Menurut Mahkamah, ASN harus bebas dari intervensi politik dan kepentingan pribadi atau golongan, sehingga perlu ada pemisahan fungsi dan kewenangan antara pembuat kebijakan (Pemerintah dan DPR), pelaksana kebijakan (Kementerian/Lembaga), dan pengawas kebijakan.
Penyerahan kewenangan pengawasan ASN kepada Badan Kepegawaian Negara (BKN) dan Kementerian Pendayagunaan Aparatur Negara dan Reformasi Birokrasi (PANRB) setelah dihapusnya KASN, dinilai MK dapat menimbulkan tumpang tindih peran dan benturan kepentingan, mengingat keduanya merupakan pelaksana kebijakan ASN.
“Pengawas kebijakan tidak hanya berfungsi sebagai pengawas an sich, namun juga sekaligus sebagai penyeimbang yang berada di luar dari pembuat maupun pelaksana kebijakan guna memastikan Sistem Merit berjalan dengan baik, akuntabel, dan transparan,” jelas Mahkamah.
Pembentukan lembaga independen ini dianggap penting untuk memonitor dan mengevaluasi pelaksanaan kebijakan Manajemen ASN serta berperan melindungi karier ASN dari intervensi politik.
Meskipun demikian, putusan ini tidak disepakati secara bulat oleh seluruh hakim.

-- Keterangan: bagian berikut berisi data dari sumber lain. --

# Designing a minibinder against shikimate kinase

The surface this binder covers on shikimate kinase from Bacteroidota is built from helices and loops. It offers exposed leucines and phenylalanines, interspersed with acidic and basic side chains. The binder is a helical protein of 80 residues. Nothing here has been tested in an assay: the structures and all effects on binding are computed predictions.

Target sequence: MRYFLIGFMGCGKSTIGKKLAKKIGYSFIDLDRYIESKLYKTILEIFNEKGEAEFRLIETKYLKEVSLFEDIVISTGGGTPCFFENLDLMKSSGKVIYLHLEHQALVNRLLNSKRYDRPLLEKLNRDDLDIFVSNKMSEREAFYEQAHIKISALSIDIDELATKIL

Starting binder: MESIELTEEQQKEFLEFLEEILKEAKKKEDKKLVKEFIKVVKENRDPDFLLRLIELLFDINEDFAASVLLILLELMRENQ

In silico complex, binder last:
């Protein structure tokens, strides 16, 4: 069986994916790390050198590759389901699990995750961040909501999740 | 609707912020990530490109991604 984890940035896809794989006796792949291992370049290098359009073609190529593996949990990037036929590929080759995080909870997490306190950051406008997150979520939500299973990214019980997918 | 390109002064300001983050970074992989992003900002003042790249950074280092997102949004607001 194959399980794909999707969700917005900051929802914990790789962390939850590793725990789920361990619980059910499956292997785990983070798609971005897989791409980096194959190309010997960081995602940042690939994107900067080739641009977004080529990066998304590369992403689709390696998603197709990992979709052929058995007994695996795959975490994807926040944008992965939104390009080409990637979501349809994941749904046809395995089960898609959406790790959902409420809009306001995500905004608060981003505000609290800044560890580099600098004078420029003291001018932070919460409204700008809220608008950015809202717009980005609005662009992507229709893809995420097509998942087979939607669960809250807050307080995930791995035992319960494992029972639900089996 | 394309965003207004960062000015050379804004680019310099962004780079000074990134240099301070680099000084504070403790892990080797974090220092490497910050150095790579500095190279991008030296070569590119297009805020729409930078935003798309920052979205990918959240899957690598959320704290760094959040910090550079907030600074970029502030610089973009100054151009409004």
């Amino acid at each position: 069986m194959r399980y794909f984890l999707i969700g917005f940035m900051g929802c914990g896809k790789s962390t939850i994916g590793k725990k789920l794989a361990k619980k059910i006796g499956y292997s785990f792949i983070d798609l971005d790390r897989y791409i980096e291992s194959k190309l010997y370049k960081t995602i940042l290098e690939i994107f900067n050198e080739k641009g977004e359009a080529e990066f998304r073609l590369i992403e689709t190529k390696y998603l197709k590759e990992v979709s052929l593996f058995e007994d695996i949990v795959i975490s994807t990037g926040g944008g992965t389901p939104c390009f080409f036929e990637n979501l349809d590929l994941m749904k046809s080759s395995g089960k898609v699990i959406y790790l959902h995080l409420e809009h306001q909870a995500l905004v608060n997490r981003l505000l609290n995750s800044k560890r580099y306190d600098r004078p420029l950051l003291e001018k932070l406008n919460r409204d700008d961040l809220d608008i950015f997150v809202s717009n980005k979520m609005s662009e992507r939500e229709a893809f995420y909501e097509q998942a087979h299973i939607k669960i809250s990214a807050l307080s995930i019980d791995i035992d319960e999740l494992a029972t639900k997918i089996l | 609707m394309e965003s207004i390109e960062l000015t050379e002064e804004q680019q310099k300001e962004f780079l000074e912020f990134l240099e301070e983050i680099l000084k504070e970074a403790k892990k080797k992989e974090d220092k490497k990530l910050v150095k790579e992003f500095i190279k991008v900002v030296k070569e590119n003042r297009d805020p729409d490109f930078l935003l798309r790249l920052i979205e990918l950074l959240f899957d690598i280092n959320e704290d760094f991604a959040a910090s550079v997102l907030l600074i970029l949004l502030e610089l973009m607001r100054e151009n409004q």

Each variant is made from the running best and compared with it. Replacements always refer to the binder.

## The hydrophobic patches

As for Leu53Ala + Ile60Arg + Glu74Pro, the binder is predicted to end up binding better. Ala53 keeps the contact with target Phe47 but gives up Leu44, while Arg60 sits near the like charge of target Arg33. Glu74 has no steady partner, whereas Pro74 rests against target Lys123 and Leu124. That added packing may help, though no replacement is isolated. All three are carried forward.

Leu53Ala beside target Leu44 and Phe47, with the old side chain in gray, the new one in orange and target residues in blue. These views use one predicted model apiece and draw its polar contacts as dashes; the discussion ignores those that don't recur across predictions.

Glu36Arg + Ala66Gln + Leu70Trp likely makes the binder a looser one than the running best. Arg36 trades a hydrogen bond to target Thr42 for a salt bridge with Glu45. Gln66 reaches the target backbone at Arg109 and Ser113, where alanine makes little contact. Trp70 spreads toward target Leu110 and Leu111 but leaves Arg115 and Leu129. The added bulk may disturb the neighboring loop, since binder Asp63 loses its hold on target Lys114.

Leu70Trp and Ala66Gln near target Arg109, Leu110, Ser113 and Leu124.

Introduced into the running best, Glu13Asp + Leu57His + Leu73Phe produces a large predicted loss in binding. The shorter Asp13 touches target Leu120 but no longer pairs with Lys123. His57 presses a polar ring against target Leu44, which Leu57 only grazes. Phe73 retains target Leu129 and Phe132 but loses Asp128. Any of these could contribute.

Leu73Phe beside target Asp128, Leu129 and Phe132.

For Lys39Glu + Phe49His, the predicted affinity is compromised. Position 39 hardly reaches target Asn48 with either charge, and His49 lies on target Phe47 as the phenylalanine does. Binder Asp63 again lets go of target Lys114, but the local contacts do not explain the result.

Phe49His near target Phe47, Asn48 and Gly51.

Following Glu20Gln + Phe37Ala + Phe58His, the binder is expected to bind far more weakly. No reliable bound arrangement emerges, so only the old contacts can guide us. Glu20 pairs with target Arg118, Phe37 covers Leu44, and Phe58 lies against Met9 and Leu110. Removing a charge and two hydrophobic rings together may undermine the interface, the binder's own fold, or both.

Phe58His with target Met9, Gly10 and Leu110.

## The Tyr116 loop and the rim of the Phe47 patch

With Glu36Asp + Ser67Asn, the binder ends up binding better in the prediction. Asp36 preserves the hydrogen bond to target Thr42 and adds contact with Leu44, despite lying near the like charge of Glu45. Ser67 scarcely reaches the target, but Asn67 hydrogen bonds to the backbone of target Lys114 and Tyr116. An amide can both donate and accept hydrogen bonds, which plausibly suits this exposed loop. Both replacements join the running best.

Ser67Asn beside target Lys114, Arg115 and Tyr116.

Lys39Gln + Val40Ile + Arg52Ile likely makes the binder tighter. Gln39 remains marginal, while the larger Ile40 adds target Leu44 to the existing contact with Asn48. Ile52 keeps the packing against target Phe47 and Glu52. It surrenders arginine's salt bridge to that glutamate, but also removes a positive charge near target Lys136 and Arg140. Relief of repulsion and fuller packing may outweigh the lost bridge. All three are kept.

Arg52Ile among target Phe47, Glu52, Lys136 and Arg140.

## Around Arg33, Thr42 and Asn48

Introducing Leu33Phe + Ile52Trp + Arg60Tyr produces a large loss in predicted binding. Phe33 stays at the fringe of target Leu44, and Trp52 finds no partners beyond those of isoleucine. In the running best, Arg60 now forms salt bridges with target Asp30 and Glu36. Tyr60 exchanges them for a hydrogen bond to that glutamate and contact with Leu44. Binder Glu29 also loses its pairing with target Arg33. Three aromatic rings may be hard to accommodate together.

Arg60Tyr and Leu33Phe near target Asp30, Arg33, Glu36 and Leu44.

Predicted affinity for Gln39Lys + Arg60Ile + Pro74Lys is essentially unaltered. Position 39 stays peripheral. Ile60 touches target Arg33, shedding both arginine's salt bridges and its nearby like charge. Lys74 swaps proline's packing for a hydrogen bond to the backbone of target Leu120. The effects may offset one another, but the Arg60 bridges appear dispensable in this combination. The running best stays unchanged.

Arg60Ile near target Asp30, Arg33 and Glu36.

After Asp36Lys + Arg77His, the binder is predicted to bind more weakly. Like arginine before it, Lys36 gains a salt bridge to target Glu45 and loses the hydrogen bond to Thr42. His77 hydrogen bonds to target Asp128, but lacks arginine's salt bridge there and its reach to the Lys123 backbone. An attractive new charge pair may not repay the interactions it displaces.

Terdapat satu Hakim Konstitusi, yakni Anwar Usman, yang memiliki pendapat berbeda (dissenting opinion). Anwar Usman berpandangan bahwa alasan pemindahan tugas KASN ke PAN-RB adalah open legal policy pembentuk undang-undang. Selain itu, ia menilai persoalan netralitas ASN tidak memiliki hubungan langsung dengan pengawasan dan pembinaan ASN secara menyeluruh.
Untuk diketahui, sebelum KASN dibentuk melalui UU 5/2014, UU 43/1999 sebelumnya telah mengamanatkan pembentukan Komisi Kepegawaian Negara yang bertujuan sama untuk menjaga profesionalitas dan netralitas ASN, namun lembaga tersebut tidak pernah terwujud. KASN sendiri merupakan lembaga nonstruktural dan mandiri yang memiliki kewenangan monitoring, evaluasi, dan pengawasan terhadap penerapan Sistem Merit, asas, kode etik, dan kode perilaku ASN.